All lines with the word "same" must be pulled from the entries below.

--*--

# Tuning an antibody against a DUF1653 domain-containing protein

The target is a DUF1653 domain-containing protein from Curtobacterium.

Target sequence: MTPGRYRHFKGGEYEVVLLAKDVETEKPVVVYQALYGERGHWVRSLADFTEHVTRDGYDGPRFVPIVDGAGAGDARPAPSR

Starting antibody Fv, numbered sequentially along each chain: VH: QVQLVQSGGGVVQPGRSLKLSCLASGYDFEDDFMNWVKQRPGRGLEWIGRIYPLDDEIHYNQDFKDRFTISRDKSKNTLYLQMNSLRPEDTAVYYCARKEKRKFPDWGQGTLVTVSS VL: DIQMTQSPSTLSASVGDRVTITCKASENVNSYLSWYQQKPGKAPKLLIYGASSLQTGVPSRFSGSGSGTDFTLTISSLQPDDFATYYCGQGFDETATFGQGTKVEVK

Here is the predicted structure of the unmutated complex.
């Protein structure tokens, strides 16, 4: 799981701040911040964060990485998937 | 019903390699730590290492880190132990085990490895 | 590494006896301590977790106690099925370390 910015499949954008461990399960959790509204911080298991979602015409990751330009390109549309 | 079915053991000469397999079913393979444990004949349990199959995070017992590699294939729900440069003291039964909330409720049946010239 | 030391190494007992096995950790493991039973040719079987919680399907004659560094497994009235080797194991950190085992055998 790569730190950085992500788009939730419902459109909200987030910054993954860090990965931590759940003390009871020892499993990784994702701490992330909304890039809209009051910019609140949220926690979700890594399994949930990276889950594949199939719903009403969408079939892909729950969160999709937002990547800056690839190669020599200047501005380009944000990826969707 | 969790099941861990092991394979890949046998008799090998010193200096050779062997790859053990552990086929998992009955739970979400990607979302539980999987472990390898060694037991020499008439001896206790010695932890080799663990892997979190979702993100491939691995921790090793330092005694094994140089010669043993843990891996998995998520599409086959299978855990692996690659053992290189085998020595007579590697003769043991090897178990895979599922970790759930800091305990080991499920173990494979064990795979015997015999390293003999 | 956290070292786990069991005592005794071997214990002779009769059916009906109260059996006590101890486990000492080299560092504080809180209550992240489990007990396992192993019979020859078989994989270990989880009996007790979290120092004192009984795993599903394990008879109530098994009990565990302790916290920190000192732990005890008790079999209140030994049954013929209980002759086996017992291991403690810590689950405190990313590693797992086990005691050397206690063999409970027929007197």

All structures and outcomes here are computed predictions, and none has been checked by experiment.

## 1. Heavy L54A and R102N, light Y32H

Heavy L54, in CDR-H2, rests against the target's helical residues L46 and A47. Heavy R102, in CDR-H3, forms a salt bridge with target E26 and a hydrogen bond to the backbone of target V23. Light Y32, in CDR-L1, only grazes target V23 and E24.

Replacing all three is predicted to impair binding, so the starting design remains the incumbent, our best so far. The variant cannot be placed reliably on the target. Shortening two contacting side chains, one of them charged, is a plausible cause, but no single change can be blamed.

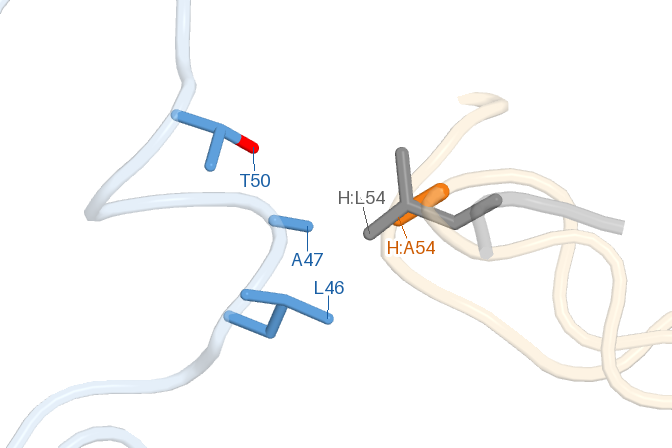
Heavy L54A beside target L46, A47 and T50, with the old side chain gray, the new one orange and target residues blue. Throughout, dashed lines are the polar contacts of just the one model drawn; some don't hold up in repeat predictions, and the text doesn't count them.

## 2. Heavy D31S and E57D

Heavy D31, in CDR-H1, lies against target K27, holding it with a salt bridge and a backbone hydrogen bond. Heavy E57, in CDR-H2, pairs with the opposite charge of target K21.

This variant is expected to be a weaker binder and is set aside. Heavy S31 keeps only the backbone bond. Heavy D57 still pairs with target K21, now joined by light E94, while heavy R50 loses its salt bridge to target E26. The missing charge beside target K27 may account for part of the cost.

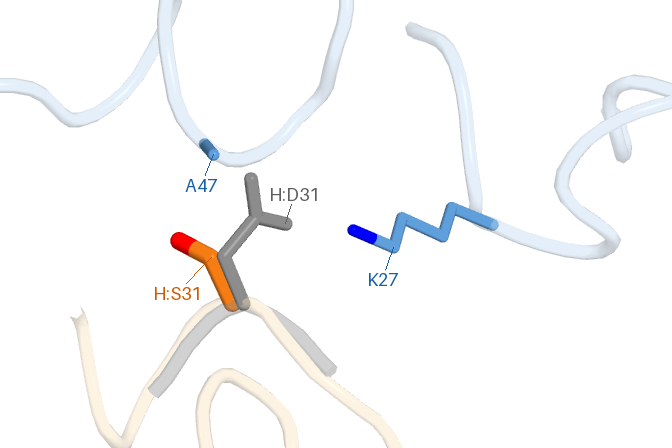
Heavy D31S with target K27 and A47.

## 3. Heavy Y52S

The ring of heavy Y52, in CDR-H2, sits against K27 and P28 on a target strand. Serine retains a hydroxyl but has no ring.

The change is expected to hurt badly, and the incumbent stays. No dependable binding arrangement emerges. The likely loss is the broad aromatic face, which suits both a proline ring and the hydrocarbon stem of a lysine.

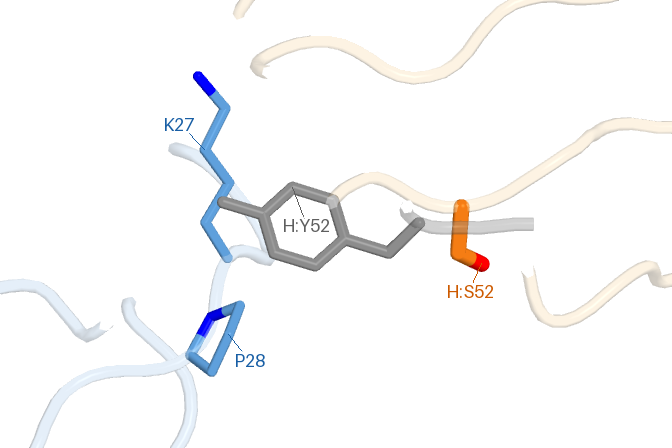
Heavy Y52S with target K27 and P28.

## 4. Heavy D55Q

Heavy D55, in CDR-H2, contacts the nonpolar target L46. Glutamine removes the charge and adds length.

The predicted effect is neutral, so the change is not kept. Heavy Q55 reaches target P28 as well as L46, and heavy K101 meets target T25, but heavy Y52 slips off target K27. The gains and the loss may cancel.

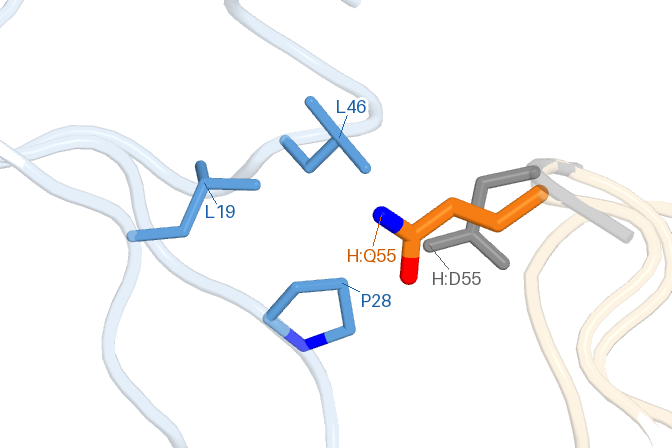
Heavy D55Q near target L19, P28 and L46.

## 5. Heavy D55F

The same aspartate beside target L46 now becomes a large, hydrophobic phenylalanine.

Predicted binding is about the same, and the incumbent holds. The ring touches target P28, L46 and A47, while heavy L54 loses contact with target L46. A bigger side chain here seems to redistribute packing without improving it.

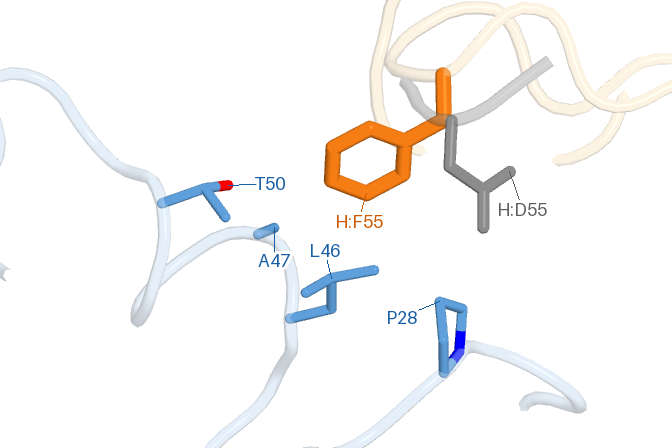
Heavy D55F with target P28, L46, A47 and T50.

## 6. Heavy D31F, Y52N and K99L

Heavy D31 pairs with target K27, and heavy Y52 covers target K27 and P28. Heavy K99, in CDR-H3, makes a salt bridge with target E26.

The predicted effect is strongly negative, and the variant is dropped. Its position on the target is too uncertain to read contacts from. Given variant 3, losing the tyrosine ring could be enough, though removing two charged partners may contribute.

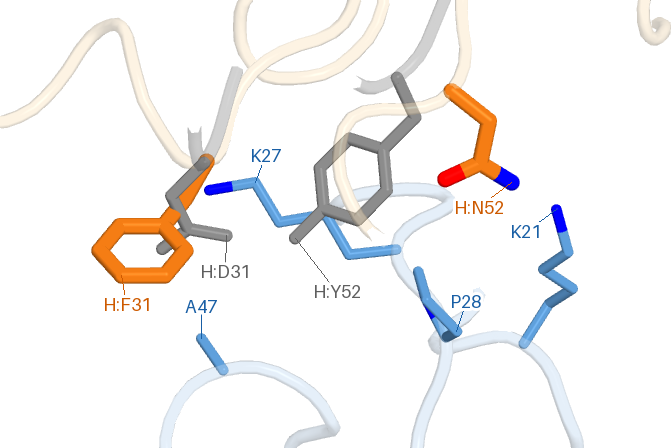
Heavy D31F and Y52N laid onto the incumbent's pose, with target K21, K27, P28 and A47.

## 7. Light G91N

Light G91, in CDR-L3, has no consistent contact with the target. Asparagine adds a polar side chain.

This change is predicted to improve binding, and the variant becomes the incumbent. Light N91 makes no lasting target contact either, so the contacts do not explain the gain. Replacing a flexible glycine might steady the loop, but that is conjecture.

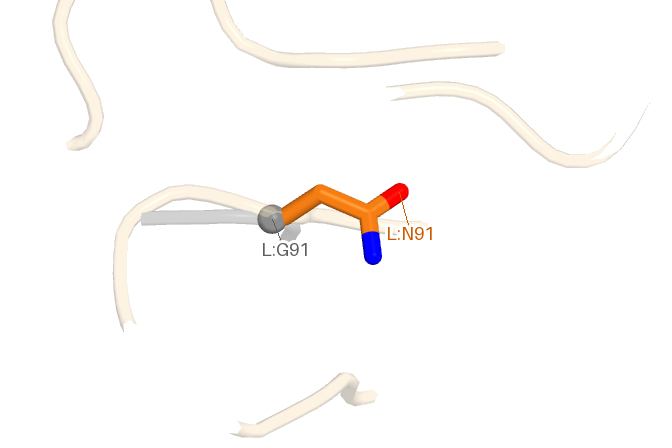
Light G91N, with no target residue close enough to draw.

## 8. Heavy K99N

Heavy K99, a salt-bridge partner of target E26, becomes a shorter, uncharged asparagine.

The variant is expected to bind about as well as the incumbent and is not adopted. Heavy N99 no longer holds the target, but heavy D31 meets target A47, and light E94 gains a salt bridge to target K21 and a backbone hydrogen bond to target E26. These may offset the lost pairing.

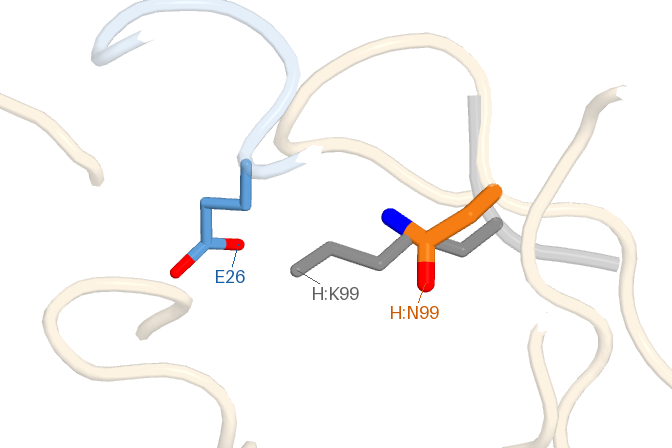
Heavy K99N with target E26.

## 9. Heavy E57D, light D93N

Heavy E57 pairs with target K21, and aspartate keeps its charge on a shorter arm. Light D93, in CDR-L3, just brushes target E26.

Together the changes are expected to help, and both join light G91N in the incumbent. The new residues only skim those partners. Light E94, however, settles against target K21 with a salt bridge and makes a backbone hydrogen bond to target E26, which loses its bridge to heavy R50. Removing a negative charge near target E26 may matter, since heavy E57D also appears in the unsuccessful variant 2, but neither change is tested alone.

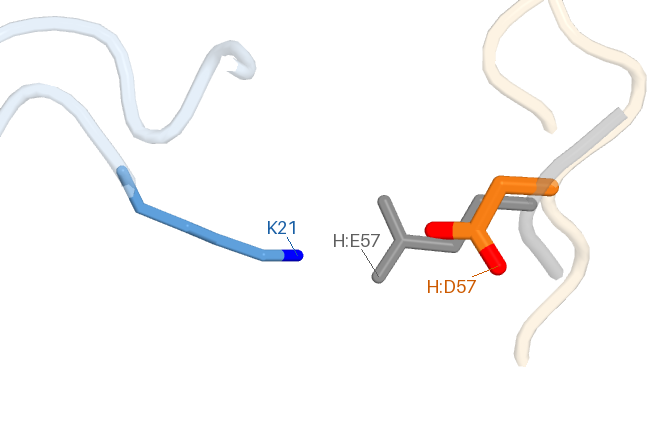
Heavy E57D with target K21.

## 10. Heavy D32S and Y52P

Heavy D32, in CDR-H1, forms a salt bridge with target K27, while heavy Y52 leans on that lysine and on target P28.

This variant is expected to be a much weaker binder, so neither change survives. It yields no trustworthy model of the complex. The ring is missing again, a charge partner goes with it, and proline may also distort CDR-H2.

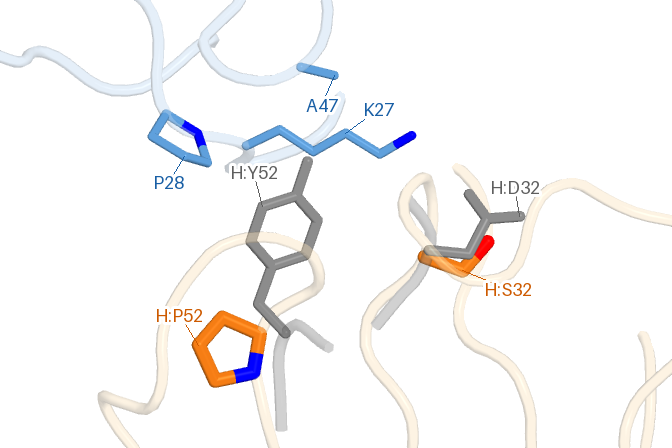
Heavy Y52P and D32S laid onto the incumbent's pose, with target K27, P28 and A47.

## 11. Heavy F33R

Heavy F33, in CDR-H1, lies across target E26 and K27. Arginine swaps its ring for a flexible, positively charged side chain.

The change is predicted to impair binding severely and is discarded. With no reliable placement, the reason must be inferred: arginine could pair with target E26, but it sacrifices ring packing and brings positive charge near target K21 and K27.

--*--

§ **Solution to this problem**
The same aspartate beside target L46 now becomes a large, hydrophobic phenylalanine.
Predicted binding is about the same, and the incumbent holds. The ring touches target P28, L46 and A47, while heavy L54 loses contact with target L46. A bigger side chain here seems to redistribute packing without improving it.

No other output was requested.